» **Data records**:
>>>
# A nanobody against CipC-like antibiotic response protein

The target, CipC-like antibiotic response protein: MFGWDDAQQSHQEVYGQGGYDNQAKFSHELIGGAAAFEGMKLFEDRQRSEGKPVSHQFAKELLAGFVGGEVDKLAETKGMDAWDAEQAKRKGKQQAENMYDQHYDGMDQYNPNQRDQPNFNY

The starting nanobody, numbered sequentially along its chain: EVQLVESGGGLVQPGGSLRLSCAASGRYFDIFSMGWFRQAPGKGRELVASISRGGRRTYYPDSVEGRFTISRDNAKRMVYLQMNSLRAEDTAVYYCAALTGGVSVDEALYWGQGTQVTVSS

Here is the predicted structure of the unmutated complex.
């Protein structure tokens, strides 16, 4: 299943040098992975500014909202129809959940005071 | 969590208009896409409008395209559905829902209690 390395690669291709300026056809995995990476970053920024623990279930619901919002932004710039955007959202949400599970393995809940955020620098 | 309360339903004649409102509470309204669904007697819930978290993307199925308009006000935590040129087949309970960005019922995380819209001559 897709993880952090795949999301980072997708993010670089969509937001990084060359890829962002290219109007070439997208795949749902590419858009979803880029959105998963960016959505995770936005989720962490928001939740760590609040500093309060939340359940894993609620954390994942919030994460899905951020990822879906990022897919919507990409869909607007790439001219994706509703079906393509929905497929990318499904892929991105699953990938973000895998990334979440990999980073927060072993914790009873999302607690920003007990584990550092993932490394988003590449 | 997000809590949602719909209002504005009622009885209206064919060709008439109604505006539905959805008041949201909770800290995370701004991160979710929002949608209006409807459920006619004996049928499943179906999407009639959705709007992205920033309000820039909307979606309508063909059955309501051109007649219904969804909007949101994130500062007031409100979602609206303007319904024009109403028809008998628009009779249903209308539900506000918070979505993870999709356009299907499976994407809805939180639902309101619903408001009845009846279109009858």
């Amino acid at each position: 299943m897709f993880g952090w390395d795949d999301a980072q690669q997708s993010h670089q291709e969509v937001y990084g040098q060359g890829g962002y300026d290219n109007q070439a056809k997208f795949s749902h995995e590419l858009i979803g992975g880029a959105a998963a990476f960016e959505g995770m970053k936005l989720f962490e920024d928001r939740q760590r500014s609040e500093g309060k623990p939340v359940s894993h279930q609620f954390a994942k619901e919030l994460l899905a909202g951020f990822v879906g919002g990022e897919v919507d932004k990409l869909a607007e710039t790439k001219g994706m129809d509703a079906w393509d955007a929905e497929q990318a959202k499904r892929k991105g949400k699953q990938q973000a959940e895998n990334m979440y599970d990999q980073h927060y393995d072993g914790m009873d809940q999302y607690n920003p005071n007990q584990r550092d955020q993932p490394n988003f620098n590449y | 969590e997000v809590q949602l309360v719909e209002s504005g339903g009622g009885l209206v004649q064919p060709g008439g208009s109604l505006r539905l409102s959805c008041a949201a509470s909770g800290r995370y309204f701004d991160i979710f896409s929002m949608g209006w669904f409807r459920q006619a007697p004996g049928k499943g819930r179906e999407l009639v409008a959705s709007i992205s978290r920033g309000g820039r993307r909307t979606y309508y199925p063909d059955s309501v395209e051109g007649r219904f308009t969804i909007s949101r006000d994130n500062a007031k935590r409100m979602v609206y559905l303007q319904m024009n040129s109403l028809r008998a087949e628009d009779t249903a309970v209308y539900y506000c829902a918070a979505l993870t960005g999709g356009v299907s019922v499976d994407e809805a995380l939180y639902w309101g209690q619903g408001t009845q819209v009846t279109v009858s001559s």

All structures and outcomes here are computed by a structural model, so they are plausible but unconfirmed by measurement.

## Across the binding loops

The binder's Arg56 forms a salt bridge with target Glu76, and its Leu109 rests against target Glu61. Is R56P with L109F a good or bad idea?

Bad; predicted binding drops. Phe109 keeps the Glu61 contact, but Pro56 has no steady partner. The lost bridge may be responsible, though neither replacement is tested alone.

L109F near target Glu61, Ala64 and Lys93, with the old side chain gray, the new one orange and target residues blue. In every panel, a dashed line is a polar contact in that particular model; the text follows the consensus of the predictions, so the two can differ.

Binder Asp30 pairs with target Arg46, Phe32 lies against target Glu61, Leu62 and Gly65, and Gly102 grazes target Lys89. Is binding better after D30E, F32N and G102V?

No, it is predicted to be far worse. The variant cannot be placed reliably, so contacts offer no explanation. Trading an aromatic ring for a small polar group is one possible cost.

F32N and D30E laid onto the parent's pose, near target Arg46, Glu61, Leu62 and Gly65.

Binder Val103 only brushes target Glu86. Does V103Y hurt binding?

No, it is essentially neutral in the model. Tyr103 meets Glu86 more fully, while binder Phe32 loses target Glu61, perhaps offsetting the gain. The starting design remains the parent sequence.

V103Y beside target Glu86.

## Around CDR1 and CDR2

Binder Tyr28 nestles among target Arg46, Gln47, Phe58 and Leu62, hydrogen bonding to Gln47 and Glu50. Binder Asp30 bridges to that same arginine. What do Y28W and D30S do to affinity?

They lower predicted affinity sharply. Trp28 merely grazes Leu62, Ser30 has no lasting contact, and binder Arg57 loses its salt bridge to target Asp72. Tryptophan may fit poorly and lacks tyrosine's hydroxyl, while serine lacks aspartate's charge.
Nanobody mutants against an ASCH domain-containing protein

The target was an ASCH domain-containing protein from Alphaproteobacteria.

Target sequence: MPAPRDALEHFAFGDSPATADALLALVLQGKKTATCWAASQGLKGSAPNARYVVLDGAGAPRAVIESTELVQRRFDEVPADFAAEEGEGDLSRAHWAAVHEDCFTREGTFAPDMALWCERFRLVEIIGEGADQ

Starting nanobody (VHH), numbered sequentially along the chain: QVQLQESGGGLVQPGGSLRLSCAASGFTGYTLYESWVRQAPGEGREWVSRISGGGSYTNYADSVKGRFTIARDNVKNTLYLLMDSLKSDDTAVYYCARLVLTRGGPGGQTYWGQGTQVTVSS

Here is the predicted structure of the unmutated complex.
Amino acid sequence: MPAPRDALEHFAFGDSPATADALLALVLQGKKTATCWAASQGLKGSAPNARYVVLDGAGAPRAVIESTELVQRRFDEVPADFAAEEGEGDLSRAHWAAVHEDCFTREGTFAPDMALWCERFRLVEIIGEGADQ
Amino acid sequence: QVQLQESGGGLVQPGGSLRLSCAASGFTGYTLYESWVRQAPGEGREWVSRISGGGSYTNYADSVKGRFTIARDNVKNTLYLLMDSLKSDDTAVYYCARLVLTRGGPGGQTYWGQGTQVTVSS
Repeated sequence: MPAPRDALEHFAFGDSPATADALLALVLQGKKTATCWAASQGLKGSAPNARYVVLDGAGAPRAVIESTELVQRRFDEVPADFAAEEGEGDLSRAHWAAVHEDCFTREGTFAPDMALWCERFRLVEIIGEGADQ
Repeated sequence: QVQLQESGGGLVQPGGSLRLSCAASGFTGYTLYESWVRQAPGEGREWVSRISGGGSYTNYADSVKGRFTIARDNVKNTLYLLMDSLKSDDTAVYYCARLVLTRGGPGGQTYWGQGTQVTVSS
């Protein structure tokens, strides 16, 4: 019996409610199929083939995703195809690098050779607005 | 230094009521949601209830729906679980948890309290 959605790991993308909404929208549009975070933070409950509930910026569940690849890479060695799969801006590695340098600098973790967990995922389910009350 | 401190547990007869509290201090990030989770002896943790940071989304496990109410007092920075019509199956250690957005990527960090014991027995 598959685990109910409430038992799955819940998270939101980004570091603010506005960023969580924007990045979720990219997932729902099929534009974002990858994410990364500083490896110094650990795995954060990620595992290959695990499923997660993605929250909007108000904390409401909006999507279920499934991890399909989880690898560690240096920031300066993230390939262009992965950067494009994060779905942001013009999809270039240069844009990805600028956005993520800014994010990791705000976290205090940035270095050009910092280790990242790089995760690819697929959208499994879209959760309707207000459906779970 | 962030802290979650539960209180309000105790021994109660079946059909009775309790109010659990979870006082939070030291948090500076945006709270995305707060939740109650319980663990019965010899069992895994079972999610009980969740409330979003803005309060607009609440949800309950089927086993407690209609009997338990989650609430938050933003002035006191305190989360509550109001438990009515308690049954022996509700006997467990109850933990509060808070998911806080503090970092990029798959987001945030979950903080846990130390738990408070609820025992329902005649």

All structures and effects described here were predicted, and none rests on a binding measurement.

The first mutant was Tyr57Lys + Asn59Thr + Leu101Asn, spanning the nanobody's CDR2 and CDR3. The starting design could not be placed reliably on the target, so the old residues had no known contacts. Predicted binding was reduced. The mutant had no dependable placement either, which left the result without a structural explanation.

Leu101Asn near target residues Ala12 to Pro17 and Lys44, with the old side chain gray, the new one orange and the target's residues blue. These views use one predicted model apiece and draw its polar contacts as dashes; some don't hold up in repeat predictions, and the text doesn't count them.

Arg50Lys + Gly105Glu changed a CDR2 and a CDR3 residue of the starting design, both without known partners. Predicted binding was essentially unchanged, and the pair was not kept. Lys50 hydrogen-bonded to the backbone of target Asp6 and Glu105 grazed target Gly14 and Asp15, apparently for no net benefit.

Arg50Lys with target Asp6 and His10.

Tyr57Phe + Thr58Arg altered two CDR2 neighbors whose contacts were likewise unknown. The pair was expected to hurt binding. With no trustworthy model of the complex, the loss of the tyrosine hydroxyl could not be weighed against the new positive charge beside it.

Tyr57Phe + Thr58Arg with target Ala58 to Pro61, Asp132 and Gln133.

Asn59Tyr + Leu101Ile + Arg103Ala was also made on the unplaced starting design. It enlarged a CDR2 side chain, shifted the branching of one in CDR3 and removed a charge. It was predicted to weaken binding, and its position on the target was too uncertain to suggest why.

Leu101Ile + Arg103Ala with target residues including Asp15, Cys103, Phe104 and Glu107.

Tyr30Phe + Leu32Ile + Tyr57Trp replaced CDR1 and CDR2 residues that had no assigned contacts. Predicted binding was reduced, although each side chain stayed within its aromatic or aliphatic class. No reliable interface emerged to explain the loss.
<<<
» **Work required**: Looking at the data above, return every line from the one with "The binder's Arg56" down to the one with "Binder Val103 only", exactly and inclusively.

» **Your solution**:
The binder's Arg56 forms a salt bridge with target Glu76, and its Leu109 rests against target Glu61. Is R56P with L109F a good or bad idea?

Bad; predicted binding drops. Phe109 keeps the Glu61 contact, but Pro56 has no steady partner. The lost bridge may be responsible, though neither replacement is tested alone.

L109F near target Glu61, Ala64 and Lys93, with the old side chain gray, the new one orange and target residues blue. In every panel, a dashed line is a polar contact in that particular model; the text follows the consensus of the predictions, so the two can differ.

Binder Asp30 pairs with target Arg46, Phe32 lies against target Glu61, Leu62 and Gly65, and Gly102 grazes target Lys89. Is binding better after D30E, F32N and G102V?

No, it is predicted to be far worse. The variant cannot be placed reliably, so contacts offer no explanation. Trading an aromatic ring for a small polar group is one possible cost.

F32N and D30E laid onto the parent's pose, near target Arg46, Glu61, Leu62 and Gly65.

Binder Val103 only brushes target Glu86. Does V103Y hurt binding?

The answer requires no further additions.